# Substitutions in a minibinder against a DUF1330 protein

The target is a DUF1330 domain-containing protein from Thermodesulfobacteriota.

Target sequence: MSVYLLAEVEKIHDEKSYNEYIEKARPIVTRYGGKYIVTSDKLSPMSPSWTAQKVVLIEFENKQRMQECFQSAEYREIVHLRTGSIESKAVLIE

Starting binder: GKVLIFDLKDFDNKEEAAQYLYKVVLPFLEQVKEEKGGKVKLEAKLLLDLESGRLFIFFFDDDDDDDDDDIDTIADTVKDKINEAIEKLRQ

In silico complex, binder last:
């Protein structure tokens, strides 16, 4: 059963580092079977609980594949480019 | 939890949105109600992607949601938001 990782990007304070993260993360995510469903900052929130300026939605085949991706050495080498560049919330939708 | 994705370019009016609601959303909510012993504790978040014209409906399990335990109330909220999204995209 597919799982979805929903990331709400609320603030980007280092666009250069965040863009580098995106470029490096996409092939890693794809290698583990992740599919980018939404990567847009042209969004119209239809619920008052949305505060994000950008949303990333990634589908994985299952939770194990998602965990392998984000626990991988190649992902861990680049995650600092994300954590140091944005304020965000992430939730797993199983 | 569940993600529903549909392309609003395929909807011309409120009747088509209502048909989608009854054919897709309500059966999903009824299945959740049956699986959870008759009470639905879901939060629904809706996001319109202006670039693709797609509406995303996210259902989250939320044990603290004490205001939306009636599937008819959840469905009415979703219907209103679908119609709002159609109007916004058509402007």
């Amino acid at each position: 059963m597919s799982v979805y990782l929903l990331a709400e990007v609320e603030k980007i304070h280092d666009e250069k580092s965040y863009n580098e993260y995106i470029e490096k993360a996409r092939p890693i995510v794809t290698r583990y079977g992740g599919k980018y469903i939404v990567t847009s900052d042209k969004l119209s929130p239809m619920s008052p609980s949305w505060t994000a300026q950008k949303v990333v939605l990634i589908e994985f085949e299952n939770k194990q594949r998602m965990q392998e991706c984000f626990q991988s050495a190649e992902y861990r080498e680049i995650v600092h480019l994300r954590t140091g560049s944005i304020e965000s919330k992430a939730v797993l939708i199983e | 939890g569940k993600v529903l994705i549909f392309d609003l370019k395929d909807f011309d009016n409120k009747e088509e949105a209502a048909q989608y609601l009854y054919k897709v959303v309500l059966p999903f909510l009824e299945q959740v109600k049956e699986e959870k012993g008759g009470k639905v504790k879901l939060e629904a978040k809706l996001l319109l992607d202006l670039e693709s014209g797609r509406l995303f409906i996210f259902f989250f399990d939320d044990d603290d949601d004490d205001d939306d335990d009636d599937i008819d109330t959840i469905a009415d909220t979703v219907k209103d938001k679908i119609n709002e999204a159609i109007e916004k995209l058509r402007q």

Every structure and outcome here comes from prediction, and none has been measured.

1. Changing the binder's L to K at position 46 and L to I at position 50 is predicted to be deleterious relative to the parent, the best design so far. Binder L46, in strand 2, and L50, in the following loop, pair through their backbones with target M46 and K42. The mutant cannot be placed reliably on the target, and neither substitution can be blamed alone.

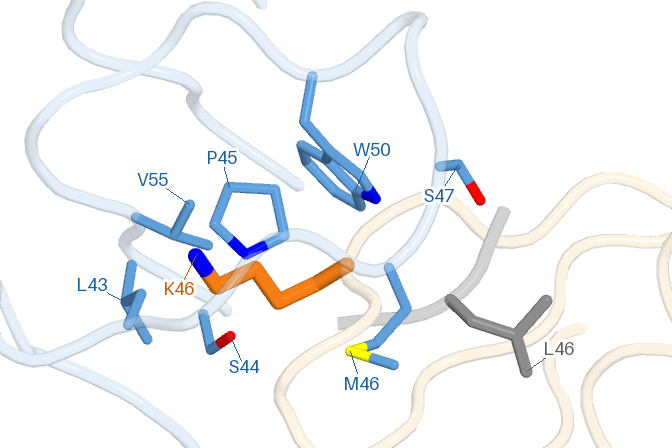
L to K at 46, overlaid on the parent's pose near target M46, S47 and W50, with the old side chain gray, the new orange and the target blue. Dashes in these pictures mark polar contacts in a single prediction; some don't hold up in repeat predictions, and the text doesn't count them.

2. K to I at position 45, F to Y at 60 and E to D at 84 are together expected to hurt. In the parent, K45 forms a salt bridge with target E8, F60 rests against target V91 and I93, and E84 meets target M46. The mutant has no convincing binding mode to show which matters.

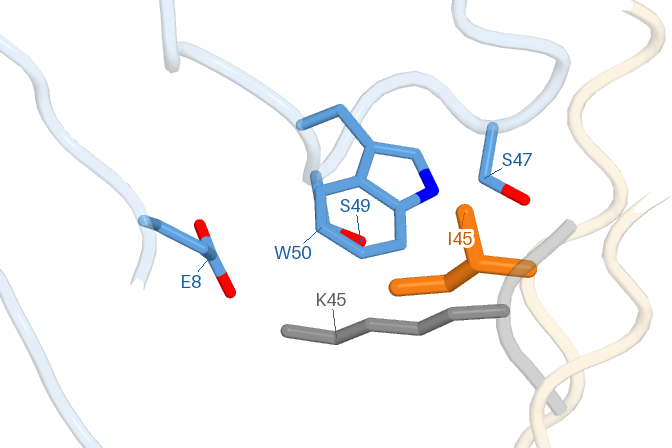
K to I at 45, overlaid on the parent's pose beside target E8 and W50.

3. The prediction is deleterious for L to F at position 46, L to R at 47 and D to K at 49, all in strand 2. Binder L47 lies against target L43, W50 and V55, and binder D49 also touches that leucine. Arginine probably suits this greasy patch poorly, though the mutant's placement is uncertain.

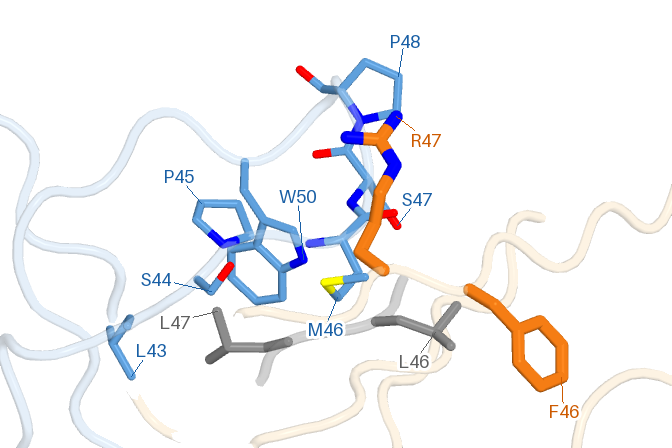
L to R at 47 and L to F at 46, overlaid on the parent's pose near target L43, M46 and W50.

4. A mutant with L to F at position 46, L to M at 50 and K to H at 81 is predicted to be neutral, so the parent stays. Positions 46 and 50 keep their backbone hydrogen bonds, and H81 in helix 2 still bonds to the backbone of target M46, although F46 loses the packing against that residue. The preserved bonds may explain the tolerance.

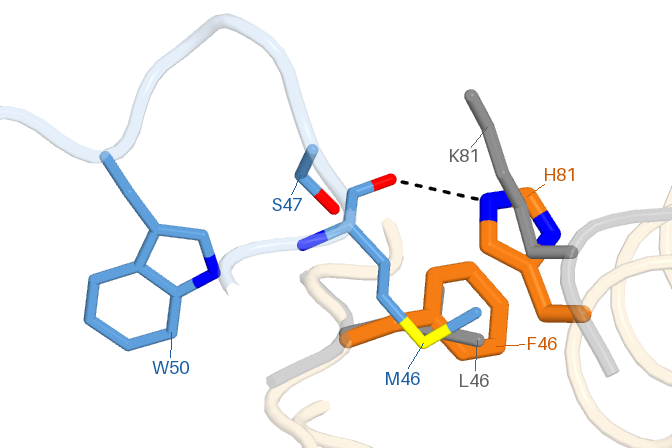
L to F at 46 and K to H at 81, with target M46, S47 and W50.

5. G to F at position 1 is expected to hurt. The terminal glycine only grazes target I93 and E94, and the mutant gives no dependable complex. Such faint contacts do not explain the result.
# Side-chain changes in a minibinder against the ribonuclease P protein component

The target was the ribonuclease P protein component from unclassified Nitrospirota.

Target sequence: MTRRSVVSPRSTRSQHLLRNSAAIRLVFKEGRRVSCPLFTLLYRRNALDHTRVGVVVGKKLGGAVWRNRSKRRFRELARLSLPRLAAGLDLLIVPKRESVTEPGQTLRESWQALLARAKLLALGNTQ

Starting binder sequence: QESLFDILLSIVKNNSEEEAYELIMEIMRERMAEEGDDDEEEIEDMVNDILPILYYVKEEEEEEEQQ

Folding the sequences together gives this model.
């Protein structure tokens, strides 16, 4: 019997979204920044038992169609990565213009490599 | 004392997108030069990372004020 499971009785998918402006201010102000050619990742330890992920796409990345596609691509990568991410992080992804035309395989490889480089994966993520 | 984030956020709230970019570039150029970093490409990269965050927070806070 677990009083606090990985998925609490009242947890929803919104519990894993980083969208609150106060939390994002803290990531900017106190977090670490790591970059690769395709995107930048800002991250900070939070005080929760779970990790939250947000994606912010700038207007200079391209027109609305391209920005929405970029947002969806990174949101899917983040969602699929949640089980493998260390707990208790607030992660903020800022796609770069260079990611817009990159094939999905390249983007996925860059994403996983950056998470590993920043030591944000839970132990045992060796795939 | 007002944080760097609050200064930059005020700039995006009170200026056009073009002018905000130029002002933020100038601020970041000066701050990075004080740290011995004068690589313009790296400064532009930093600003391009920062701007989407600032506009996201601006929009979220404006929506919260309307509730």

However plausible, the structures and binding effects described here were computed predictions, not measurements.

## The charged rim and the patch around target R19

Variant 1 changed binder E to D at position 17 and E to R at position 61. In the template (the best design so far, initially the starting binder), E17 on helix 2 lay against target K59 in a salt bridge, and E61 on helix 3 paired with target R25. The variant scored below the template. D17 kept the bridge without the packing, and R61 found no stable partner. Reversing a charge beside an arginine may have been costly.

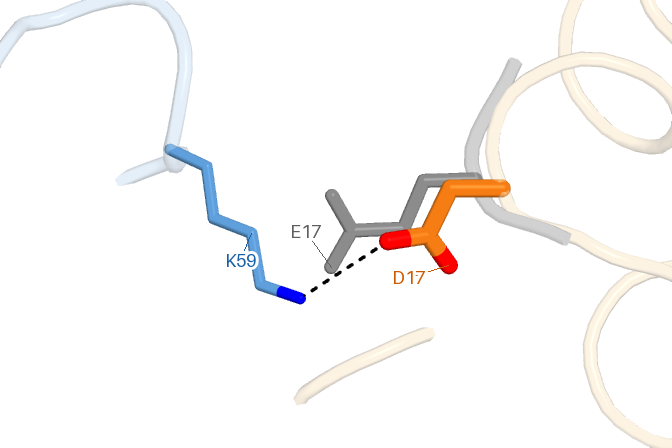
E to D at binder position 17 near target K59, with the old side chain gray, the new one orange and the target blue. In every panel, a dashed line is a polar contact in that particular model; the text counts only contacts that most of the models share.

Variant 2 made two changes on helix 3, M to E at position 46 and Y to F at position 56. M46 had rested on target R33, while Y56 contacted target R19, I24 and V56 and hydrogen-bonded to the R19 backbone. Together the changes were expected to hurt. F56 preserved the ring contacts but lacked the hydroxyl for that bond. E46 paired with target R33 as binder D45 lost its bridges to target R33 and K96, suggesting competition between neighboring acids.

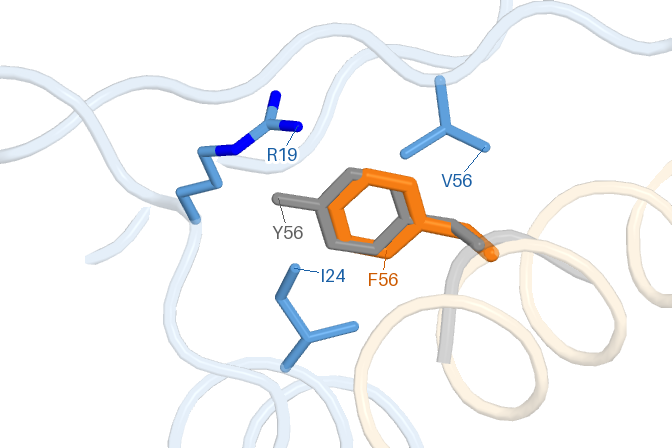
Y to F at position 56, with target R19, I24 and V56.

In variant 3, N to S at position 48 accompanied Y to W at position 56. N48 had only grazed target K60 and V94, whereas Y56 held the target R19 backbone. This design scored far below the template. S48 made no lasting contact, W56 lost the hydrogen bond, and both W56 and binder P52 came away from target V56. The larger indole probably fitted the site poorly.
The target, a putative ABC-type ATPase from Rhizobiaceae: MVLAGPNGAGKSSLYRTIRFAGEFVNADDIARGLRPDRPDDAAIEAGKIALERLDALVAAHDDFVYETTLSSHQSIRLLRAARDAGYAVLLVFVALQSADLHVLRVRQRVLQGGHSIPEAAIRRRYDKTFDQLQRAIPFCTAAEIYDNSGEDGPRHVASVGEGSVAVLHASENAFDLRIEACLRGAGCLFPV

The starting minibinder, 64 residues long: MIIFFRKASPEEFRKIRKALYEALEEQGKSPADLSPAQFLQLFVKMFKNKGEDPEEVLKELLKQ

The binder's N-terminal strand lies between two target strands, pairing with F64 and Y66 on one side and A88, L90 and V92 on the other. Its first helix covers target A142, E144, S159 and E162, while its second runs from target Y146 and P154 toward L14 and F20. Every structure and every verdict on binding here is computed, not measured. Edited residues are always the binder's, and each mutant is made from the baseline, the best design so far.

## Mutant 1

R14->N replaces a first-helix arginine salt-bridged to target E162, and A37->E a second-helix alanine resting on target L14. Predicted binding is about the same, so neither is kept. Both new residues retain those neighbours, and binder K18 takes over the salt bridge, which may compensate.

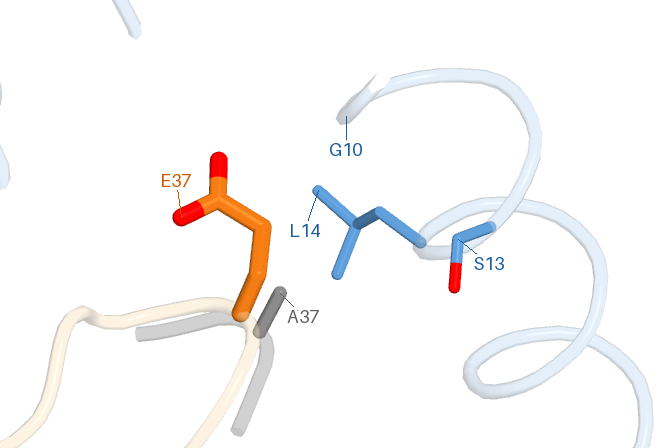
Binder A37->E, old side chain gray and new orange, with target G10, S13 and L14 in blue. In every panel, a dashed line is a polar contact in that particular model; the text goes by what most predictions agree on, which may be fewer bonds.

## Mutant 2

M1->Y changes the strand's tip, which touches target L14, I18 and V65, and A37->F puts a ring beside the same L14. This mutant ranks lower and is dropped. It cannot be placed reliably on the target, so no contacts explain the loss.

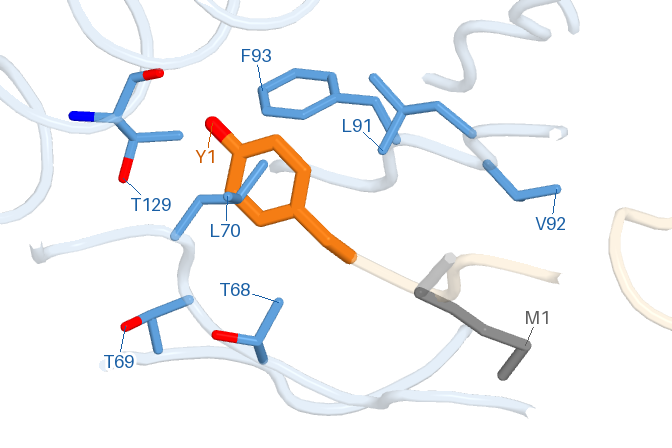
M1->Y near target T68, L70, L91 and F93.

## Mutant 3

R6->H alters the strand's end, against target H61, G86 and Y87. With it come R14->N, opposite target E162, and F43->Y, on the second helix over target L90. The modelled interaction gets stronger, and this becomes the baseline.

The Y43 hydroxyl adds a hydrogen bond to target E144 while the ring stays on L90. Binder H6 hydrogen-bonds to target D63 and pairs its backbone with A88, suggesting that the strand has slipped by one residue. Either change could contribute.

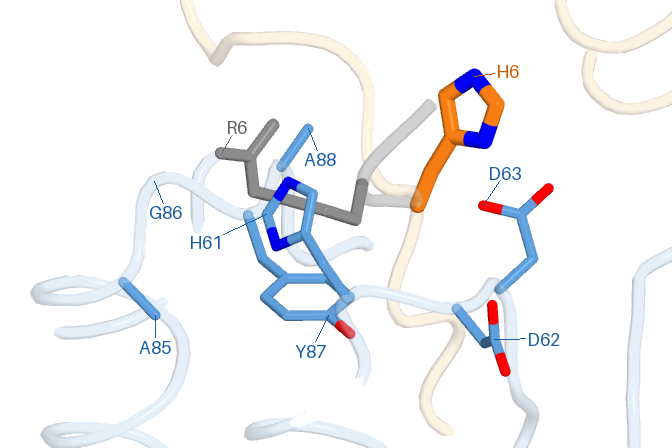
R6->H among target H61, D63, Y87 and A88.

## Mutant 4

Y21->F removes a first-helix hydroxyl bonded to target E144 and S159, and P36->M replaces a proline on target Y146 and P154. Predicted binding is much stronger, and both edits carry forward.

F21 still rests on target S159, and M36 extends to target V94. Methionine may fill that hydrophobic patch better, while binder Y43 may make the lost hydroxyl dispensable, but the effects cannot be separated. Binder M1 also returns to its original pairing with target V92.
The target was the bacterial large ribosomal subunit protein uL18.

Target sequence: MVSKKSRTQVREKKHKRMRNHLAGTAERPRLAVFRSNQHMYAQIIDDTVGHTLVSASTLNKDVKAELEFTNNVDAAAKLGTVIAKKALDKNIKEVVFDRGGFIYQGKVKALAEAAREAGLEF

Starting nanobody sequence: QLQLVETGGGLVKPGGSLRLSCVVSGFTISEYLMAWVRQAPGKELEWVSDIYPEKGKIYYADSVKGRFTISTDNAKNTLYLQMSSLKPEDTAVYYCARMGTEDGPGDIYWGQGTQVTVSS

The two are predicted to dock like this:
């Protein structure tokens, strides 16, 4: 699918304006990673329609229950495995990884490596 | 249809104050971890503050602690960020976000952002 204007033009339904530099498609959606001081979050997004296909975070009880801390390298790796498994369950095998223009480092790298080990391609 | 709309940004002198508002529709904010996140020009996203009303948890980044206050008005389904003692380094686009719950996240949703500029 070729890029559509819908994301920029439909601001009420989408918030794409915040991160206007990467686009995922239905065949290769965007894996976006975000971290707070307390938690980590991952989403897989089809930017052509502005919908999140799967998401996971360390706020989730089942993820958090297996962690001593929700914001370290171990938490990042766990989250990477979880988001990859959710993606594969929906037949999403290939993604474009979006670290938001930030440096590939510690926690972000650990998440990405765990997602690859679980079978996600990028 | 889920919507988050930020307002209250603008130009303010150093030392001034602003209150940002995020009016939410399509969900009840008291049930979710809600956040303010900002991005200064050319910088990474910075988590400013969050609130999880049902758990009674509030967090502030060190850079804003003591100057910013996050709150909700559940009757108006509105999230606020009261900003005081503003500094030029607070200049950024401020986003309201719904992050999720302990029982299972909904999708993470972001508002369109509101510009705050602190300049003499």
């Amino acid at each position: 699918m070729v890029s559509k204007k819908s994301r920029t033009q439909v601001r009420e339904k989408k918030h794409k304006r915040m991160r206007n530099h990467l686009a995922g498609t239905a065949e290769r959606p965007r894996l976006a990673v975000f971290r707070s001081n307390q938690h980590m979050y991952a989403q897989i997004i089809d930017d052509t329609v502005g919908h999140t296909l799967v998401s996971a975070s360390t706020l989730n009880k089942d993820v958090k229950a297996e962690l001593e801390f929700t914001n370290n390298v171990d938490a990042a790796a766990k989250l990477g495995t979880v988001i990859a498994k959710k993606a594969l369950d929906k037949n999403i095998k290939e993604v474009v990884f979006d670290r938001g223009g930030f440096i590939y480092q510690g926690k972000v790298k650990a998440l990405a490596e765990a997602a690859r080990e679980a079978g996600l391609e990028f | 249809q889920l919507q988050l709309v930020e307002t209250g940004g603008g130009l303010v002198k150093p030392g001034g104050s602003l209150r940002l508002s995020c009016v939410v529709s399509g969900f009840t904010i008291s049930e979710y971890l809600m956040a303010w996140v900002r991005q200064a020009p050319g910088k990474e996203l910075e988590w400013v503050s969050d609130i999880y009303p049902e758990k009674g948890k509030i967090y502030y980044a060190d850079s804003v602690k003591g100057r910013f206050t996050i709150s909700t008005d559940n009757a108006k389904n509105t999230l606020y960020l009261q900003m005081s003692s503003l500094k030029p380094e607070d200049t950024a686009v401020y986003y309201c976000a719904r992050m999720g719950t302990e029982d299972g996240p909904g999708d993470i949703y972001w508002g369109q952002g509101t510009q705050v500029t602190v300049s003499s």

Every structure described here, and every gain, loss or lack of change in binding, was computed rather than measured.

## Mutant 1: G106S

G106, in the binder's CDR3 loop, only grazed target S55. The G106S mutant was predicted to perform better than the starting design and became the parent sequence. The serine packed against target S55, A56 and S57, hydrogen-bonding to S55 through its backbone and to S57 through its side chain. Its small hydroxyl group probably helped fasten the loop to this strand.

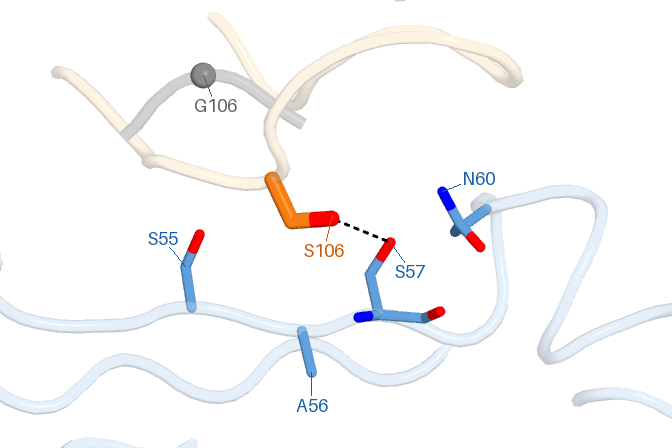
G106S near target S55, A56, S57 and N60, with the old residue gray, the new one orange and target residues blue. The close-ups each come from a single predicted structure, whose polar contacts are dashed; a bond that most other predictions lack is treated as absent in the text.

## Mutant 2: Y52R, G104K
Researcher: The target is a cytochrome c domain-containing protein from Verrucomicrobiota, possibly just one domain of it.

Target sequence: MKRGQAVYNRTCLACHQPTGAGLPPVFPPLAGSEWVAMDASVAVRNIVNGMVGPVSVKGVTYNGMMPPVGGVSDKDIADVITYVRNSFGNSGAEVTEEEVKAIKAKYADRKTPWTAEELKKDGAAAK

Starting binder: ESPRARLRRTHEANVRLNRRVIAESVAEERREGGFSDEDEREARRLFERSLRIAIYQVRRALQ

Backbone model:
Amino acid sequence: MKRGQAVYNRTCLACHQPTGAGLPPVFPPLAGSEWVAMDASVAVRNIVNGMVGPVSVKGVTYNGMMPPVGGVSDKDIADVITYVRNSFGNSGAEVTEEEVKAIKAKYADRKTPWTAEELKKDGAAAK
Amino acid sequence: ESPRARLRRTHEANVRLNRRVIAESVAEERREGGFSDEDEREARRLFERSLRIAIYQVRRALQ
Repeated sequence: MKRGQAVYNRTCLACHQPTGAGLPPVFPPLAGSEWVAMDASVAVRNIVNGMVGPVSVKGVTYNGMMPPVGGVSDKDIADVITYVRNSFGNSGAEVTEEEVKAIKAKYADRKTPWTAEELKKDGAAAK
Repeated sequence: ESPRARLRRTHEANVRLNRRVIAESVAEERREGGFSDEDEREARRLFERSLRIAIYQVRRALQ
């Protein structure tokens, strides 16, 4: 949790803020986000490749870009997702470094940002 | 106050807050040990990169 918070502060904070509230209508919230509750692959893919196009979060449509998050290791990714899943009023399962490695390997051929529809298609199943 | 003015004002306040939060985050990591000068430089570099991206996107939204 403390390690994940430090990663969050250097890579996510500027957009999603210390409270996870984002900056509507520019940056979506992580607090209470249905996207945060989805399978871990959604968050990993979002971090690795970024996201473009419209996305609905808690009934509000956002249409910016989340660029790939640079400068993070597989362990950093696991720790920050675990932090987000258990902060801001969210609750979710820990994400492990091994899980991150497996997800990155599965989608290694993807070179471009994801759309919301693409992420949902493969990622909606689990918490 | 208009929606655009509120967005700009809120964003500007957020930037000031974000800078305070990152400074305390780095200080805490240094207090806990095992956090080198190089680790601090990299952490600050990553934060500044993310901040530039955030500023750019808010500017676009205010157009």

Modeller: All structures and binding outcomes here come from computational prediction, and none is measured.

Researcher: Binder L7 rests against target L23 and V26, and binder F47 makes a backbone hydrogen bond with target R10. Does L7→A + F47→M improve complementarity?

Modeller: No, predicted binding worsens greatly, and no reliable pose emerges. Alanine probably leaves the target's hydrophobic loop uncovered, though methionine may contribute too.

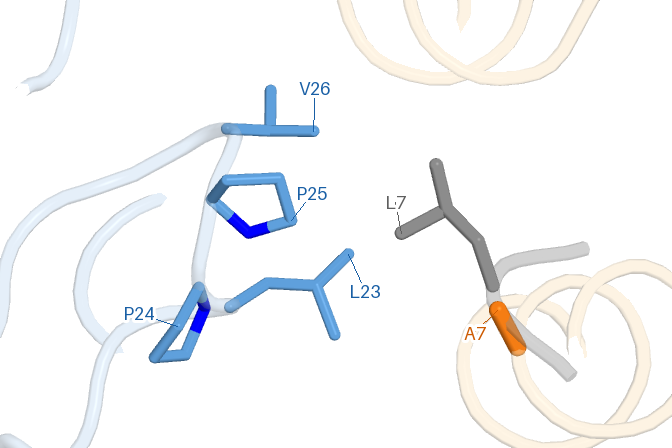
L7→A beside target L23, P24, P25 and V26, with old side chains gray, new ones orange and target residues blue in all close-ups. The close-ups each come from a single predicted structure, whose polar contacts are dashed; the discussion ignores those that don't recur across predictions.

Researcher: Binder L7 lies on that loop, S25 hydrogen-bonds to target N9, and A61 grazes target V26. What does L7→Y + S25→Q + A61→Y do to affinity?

_____

▶ **THE PROBLEM**: Transcription of the lines from the one with "Modeller: All structures" through the end of the entries is required, exact and with no pictures.

▶ **PROBLEM SOLUTION**:
Modeller: All structures and binding outcomes here come from computational prediction, and none is measured.

Researcher: Binder L7 rests against target L23 and V26, and binder F47 makes a backbone hydrogen bond with target R10. Does L7→A + F47→M improve complementarity?

Modeller: No, predicted binding worsens greatly, and no reliable pose emerges. Alanine probably leaves the target's hydrophobic loop uncovered, though methionine may contribute too.

L7→A beside target L23, P24, P25 and V26, with old side chains gray, new ones orange and target residues blue in all close-ups. The close-ups each come from a single predicted structure, whose polar contacts are dashed; the discussion ignores those that don't recur across predictions.

Researcher: Binder L7 lies on that loop, S25 hydrogen-bonds to target N9, and A61 grazes target V26. What does L7→Y + S25→Q + A61→Y do to affinity?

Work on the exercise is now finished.